AI interactions often involve multiple steps (e.g., user prompt, tool calls, retrieval). When an error occurs, the entire chain can fail. The most efficient debugging heuristic is to analyze the sequence and stop at the very first mistake. Focusing on this "most upstream problem" addresses the root cause, as downstream failures are merely symptoms.
People struggle with AI prompts because the model lacks background on their goals and progress. The solution is 'Context Engineering': creating an environment where the AI continuously accumulates user-specific information, materials, and intent, reducing the need for constant prompt tweaking.

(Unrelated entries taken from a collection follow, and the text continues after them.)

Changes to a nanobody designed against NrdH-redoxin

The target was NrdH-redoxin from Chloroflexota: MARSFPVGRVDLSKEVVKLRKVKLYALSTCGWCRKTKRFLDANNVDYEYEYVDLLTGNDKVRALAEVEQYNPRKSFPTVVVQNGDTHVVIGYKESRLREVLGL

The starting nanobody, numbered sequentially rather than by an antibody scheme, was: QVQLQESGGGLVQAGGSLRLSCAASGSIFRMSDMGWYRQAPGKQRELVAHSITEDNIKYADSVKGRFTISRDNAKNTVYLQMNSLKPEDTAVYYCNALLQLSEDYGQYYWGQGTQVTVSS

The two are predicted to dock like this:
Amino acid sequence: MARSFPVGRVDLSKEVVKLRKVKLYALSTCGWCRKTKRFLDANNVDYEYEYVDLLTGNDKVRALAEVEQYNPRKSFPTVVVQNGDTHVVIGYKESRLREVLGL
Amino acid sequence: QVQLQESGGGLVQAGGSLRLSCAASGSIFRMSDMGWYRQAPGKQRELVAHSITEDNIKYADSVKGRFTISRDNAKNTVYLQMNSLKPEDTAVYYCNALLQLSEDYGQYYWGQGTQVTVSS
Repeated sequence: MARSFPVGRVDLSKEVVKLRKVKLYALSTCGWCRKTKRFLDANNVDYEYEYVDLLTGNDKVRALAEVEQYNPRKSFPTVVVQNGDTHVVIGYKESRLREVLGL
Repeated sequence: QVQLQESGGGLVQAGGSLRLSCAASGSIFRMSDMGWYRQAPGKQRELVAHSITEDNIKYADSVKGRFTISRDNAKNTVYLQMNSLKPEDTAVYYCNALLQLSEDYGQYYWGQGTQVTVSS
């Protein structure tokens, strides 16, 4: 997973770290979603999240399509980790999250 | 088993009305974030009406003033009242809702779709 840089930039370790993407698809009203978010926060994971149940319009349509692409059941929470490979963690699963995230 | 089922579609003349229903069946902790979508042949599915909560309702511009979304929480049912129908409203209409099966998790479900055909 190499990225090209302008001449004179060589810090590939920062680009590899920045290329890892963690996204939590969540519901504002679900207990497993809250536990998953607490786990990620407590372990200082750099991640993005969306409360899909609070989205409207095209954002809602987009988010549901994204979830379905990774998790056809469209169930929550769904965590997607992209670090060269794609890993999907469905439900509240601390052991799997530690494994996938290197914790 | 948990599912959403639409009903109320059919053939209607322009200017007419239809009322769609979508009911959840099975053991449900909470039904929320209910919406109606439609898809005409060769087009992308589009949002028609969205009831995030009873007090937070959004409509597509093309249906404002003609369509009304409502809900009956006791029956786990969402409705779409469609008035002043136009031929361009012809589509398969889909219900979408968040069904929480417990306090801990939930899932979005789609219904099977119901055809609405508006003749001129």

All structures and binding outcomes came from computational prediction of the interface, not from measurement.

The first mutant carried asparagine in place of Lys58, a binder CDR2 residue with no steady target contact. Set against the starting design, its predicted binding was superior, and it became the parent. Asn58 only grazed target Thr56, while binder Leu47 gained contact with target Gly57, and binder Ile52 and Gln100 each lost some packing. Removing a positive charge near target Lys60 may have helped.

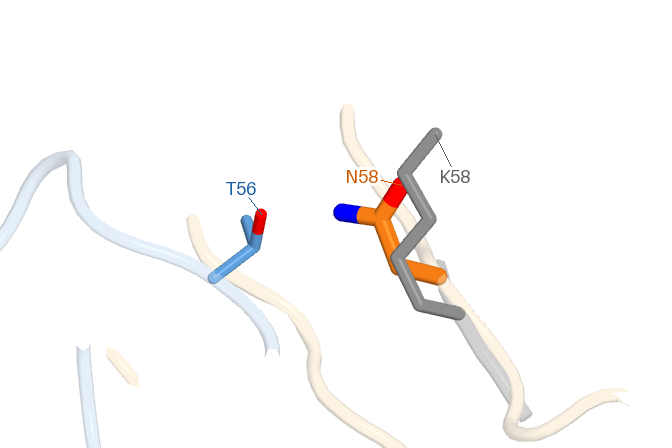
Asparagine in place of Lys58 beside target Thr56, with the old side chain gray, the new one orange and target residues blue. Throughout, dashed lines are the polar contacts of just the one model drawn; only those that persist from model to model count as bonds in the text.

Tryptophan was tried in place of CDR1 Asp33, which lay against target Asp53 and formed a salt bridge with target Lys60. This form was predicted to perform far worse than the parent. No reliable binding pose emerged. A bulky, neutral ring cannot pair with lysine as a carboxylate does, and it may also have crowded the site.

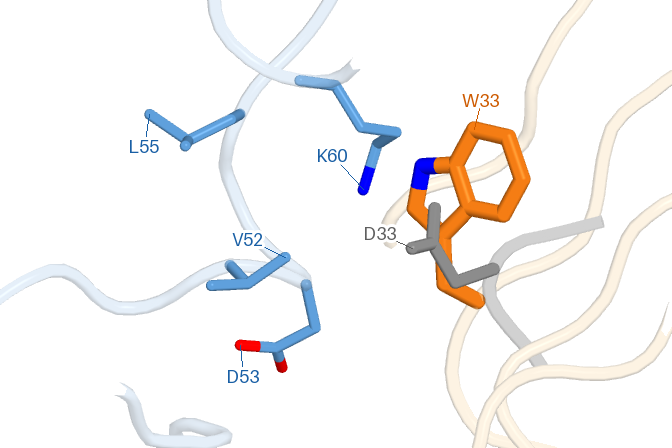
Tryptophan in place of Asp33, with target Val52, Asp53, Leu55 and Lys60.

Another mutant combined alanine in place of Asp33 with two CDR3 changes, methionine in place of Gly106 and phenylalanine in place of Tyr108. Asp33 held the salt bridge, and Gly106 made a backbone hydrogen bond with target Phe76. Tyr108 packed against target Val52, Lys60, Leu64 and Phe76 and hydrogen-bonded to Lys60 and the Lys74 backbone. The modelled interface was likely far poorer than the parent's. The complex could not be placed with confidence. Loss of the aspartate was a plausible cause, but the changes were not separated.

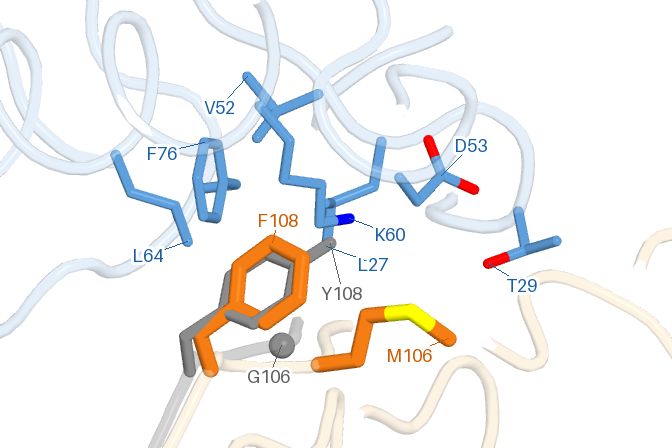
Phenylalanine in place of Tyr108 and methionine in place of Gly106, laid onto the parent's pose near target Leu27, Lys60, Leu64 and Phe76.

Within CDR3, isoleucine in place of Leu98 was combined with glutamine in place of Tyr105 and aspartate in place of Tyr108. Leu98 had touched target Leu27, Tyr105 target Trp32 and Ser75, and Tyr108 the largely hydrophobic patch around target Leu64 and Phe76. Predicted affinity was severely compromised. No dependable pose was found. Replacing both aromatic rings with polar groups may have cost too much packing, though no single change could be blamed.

When an AI coding assistant gets off track, Tim McLear asks it to generate a summary prompt for another AI to take over. This "resume work" prompt forces the AI to consolidate the context and goal. This summary often reveals where the AI misunderstood the request, allowing him to correct the course and restart with a cleaner prompt.
Before delegating a complex task, use a simple prompt to have a context-aware system generate a more detailed and effective prompt. This "prompt-for-a-prompt" workflow adds necessary detail and structure, significantly improving the agent's success rate and saving rework.

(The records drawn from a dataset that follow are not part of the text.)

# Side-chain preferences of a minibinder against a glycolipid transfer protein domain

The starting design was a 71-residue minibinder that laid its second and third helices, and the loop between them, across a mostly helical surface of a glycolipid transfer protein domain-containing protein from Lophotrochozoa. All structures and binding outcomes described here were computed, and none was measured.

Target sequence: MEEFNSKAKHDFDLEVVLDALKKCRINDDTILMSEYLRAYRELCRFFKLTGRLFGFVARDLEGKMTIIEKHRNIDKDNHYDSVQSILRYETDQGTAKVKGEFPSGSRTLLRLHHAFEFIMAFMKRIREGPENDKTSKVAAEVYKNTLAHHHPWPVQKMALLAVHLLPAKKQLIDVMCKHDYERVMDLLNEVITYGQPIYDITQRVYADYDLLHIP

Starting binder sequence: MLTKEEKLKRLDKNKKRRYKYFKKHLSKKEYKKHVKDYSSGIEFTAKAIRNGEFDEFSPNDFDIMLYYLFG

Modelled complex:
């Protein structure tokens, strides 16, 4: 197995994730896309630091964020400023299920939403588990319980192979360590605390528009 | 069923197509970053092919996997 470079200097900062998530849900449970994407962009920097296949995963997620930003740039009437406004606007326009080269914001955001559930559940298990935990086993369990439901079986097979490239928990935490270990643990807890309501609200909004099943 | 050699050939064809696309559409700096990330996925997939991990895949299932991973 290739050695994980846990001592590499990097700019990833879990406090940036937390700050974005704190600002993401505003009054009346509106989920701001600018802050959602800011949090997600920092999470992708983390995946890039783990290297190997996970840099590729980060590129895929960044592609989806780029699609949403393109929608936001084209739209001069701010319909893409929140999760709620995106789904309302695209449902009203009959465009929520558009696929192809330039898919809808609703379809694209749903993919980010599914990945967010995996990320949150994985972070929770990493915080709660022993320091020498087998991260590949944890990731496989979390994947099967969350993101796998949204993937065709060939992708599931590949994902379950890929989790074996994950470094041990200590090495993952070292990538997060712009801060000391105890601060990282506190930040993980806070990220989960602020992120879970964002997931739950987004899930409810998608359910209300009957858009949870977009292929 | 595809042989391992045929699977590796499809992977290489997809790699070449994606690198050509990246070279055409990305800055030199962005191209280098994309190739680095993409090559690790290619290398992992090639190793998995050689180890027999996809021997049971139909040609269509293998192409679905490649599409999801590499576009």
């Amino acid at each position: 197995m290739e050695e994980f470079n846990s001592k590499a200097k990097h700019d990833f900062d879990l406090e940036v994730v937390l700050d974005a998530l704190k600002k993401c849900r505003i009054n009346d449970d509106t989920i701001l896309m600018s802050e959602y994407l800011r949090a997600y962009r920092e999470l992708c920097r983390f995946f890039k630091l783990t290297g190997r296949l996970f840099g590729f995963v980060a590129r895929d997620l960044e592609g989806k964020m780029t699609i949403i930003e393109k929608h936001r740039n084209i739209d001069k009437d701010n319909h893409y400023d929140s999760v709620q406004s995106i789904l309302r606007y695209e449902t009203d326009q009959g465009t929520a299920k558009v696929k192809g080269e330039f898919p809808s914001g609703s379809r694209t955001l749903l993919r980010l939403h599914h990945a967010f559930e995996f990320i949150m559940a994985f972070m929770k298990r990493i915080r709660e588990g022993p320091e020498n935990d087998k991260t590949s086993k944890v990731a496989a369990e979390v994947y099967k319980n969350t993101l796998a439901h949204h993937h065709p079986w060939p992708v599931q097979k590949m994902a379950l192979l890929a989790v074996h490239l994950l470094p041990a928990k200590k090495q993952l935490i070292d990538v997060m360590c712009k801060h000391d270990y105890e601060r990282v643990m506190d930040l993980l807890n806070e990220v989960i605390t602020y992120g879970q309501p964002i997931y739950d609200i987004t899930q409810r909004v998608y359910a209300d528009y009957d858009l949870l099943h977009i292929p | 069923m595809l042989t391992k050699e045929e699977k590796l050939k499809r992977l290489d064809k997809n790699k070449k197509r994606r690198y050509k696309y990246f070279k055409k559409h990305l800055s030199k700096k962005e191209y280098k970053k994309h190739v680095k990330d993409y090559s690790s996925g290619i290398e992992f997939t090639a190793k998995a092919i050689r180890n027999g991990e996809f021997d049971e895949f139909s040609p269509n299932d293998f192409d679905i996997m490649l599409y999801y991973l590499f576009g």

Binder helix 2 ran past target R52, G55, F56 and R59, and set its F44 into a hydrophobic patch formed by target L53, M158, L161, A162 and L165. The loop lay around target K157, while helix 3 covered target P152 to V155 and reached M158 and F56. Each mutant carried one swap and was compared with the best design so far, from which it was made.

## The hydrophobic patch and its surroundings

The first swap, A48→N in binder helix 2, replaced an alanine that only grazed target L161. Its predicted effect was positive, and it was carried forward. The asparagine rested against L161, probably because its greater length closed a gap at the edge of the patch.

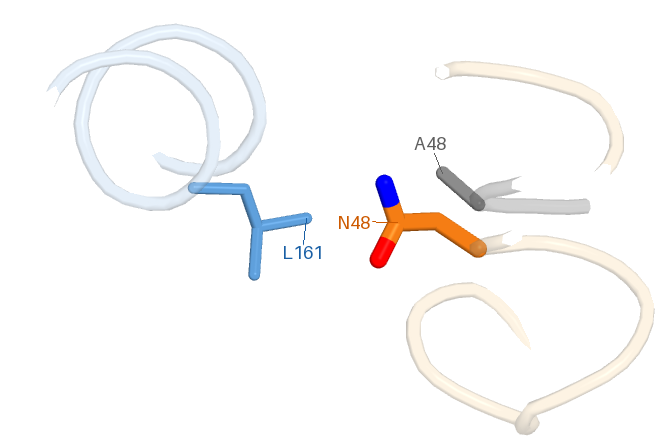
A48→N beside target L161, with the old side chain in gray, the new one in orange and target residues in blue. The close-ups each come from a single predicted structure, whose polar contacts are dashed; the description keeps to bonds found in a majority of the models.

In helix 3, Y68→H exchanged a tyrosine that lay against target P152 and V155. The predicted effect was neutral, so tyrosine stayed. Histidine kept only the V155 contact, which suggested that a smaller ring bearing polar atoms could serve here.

Instead of manually refining a complex prompt, create a process where an AI agent evaluates its own output. By providing a framework for self-critique, including quantitative scores and qualitative reasoning, the AI can iteratively enhance its own system instructions and achieve a much stronger result.
Many AI tools expose the model's reasoning before generating an answer. Reading this internal monologue is a powerful debugging technique. It reveals how the AI is interpreting your instructions, allowing you to quickly identify misunderstandings and improve the clarity of your prompts for better results.

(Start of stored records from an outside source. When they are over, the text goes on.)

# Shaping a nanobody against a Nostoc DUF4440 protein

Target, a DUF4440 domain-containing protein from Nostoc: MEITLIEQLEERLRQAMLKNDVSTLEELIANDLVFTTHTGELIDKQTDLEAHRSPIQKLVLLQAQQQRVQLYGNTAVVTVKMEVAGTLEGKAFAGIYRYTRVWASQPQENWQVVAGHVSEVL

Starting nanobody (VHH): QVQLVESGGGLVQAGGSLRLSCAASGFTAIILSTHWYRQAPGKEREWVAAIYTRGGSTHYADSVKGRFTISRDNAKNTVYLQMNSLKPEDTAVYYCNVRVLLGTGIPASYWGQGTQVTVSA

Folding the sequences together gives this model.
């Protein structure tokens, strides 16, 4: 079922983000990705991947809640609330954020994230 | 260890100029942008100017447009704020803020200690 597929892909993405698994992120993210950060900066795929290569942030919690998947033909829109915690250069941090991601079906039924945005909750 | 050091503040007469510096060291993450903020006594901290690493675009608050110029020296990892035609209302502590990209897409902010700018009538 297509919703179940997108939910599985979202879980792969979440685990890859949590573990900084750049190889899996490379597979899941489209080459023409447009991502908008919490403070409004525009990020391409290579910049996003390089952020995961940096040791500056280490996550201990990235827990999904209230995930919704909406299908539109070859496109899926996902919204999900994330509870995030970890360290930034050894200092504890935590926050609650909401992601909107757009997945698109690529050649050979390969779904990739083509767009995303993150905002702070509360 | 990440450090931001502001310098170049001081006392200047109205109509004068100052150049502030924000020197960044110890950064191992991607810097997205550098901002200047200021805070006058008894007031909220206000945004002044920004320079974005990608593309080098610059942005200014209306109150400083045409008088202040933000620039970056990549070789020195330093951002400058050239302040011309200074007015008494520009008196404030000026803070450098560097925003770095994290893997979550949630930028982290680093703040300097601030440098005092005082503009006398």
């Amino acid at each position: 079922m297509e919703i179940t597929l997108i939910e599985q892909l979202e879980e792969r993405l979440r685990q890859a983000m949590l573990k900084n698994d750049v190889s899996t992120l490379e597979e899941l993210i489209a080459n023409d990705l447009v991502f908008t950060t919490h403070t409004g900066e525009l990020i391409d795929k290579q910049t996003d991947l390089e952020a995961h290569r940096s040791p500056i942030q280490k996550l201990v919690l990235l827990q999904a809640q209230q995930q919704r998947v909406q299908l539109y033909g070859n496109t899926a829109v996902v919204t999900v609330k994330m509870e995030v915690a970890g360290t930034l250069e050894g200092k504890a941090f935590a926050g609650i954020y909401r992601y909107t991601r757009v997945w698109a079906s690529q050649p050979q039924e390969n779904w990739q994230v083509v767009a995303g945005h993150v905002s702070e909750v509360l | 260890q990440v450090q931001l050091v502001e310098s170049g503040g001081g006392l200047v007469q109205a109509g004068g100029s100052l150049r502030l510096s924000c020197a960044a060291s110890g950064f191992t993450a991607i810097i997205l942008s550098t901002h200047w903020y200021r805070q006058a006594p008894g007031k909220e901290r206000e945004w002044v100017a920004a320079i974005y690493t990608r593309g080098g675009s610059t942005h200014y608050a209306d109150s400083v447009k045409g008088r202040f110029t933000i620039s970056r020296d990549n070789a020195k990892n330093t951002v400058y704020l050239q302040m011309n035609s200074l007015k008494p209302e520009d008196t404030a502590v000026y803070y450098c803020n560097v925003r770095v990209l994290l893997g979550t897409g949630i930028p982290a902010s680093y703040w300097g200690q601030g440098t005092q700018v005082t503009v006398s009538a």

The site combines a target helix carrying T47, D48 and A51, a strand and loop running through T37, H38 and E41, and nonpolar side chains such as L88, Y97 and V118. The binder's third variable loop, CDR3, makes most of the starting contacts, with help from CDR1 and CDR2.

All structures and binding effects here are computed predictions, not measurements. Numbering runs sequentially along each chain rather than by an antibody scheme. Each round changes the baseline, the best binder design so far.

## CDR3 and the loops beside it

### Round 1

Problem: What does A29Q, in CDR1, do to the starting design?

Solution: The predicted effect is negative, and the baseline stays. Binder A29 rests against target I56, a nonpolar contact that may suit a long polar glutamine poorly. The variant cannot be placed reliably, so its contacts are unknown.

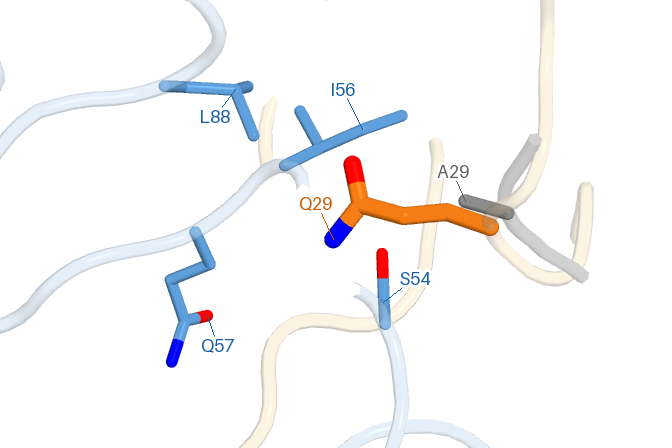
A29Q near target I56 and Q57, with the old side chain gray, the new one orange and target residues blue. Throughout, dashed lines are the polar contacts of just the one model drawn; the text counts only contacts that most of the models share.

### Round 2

When an AI tool fails, a common user mistake is to get stuck in a 'doom loop' by repeatedly using negative, low-context prompts like 'it's not working.' This is counterproductive. A better approach is to use a specific command or prompt that forces the AI to reflect and reset its approach.
When a prompt yields poor results, use a meta-prompting technique. Feed the failing prompt back to the AI, describe the incorrect output, specify the desired outcome, and explicitly grant it permission to rewrite, add, or delete. The AI will then debug and improve its own instructions.
There's a tension in agent design: should you prune failures from the message history? Pruning prevents a "poisoned" context where hallucinations persist, but keeping failures allows the agent to see the error and correct its approach. For tool call errors, the speaker prefers keeping them in.
When an AI model makes the same undesirable output two or three times, treat it as a signal. Create a custom rule or prompt instruction that explicitly codifies the desired behavior. This trains the AI to avoid that specific mistake in the future, improving consistency over time.